Figure 3. (A) Gummy Candy [5]; (B) Red-Fleshed Dragon Fruit Jelly [2]
Towards a Sustainable Future: Industrial Potential and Challenges
With growing global interest in sustainable food production and waste valorization, red-fleshed dragon fruit peel presents an eco-friendly alternative to synthetic colorants and commercial pectin sources. Researchers at the department are now exploring advanced microencapsulation and freeze-drying techniques to enhance betalain stability, expanding its potential applications beyond food into biocosmetics and pharmaceuticals.
However, current formulations still face challenges in color retention, indicating the need for further research before achieving a fully stable pigment for industrial-scale. Additionally, pectin extracted from dragon fruit peel has demonstrated high brightness and significant content, making it a viable candidate for replacing commercial pectin. Scaling up this extraction process would not only reduce agricultural waste from red-fleshed dragon fruit but also contribute to producing higher-value products in a rapidly advancing circular economy.
Conclusion
The red-fleshed dragon fruit peel, once regarded as mere agricultural waste, is now emerging as a valuable source of natural pigments and functional polysaccharides. With increasing efforts of the researchers and lecturers of our department to optimize betalain stability and enhance pectin extraction, this underutilized by-product could soon play a pivotal role in food, biocosmetics, and pharmaceutical applications.
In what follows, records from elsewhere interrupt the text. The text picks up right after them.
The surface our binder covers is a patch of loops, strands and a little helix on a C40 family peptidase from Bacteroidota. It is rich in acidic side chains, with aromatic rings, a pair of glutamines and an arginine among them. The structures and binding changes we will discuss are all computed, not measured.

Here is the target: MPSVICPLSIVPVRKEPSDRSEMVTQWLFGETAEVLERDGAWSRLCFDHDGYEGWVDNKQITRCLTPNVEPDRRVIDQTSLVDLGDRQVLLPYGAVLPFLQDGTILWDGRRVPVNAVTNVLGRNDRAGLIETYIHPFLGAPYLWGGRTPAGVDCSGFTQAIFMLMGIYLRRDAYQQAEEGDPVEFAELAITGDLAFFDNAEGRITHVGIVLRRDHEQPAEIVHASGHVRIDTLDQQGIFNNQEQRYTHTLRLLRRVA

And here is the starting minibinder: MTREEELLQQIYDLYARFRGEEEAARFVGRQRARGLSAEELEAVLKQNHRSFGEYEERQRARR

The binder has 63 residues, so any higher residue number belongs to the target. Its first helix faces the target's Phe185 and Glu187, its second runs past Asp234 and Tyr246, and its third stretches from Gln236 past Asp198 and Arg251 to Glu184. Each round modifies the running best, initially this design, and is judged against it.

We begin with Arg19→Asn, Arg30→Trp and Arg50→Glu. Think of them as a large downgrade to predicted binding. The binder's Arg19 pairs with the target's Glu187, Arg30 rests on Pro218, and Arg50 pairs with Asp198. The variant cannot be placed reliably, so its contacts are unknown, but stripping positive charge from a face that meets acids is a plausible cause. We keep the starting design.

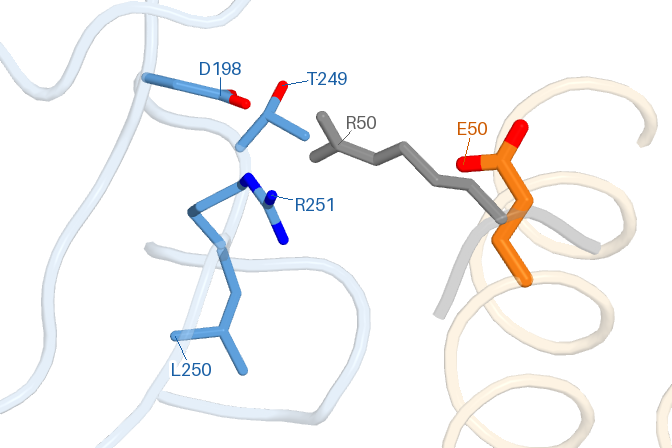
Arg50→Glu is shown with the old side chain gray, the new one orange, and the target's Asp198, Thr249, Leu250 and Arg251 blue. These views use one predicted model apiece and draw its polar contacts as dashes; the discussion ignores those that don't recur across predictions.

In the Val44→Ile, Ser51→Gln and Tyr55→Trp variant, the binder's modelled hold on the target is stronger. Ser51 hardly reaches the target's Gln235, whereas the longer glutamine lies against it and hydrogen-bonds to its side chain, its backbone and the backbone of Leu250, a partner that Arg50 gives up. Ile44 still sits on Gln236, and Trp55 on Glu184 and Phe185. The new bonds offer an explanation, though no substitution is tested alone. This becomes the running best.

As our research progresses, harnessing the full potential of dragon fruit peel will not only support sustainable resource utilization but also contribute to the rapidly expanding circular economy.
References:
1. Juan Pablo Carreón-Hidalgo et al., Betalain plant sources, biosynthesis, extraction, stability enhancement methods, bioactivity, and applications, Food Research International, 151, 2022, 110821.
2. Nguyễn Đức Toàn, Effect of Pasteurization on Betacyanin Stability in Red Dragon Fruit Jelly (Hylocereus polyrhizus), Industry and Trade Journal – Scientific Research and Technology Application Results, Issue 12, May 2023.
3. Nguyễn Hải Đăng et al., Pectin Extraction from Dragon Fruit Peel for Gummy Candy Lotion Gel, 2021.
4. S.J. Calva-Estrada et al., Betalains and their applications in food: Processing, stability, and future opportunities, Food Chemistry: Molecular Sciences, 4, 2022, 100089.
5. Uyen D. H. Huynh et al., Processing red dragon fruit peels into valuable compounds towards the development of circular economy, Industry and Trade Magazine, 18 (2), 157–167.